I need every line of the material below that includes the string "chains".

- _INPUT_
++++++

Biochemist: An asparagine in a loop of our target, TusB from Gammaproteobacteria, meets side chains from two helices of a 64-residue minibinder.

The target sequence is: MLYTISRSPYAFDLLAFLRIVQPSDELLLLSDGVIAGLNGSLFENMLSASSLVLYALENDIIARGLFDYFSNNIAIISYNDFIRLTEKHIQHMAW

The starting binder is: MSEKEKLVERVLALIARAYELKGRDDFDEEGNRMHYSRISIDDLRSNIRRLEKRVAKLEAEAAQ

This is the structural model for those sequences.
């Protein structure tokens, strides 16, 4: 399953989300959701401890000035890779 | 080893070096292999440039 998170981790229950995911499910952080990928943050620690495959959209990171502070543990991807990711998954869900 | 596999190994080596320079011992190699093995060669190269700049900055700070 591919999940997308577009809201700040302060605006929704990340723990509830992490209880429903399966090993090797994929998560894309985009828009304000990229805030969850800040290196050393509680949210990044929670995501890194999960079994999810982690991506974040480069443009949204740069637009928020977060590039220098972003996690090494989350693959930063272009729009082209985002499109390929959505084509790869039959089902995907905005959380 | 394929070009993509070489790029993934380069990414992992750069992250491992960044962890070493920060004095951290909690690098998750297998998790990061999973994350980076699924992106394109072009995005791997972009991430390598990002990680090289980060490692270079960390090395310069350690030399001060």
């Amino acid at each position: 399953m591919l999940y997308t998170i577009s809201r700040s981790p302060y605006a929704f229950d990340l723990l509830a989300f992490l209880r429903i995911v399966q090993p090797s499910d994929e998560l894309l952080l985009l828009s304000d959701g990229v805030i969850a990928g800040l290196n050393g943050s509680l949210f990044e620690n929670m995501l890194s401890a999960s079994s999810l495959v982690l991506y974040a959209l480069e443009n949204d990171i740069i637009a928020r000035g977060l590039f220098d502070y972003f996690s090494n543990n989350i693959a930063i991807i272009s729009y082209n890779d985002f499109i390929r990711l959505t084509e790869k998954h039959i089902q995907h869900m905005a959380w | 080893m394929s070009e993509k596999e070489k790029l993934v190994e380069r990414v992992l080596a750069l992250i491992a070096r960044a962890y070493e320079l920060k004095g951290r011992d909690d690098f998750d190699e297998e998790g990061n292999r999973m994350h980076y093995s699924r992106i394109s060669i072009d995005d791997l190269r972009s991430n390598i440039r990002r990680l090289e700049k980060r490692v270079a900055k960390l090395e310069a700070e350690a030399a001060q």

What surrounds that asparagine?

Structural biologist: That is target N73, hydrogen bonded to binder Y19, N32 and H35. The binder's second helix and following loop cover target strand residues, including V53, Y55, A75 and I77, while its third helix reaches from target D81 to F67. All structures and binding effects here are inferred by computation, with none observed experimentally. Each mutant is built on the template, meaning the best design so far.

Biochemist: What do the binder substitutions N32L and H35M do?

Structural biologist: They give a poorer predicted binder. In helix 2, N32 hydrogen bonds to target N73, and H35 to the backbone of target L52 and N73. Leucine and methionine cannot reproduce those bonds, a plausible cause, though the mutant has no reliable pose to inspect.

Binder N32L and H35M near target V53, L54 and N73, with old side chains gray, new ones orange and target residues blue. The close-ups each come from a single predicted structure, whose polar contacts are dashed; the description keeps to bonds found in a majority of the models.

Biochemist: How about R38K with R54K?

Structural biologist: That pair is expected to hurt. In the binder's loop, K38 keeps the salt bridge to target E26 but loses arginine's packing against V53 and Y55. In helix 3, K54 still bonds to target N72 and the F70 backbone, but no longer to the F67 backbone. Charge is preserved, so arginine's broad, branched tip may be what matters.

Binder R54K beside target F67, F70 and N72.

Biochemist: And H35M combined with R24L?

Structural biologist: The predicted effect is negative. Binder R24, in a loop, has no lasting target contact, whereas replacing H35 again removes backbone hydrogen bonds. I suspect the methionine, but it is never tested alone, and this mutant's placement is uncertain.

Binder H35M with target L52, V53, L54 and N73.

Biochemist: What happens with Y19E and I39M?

++++++

- _EXPECTED ANSWER_
Biochemist: An asparagine in a loop of our target, TusB from Gammaproteobacteria, meets side chains from two helices of a 64-residue minibinder.
Binder N32L and H35M near target V53, L54 and N73, with old side chains gray, new ones orange and target residues blue. The close-ups each come from a single predicted structure, whose polar contacts are dashed; the description keeps to bonds found in a majority of the models.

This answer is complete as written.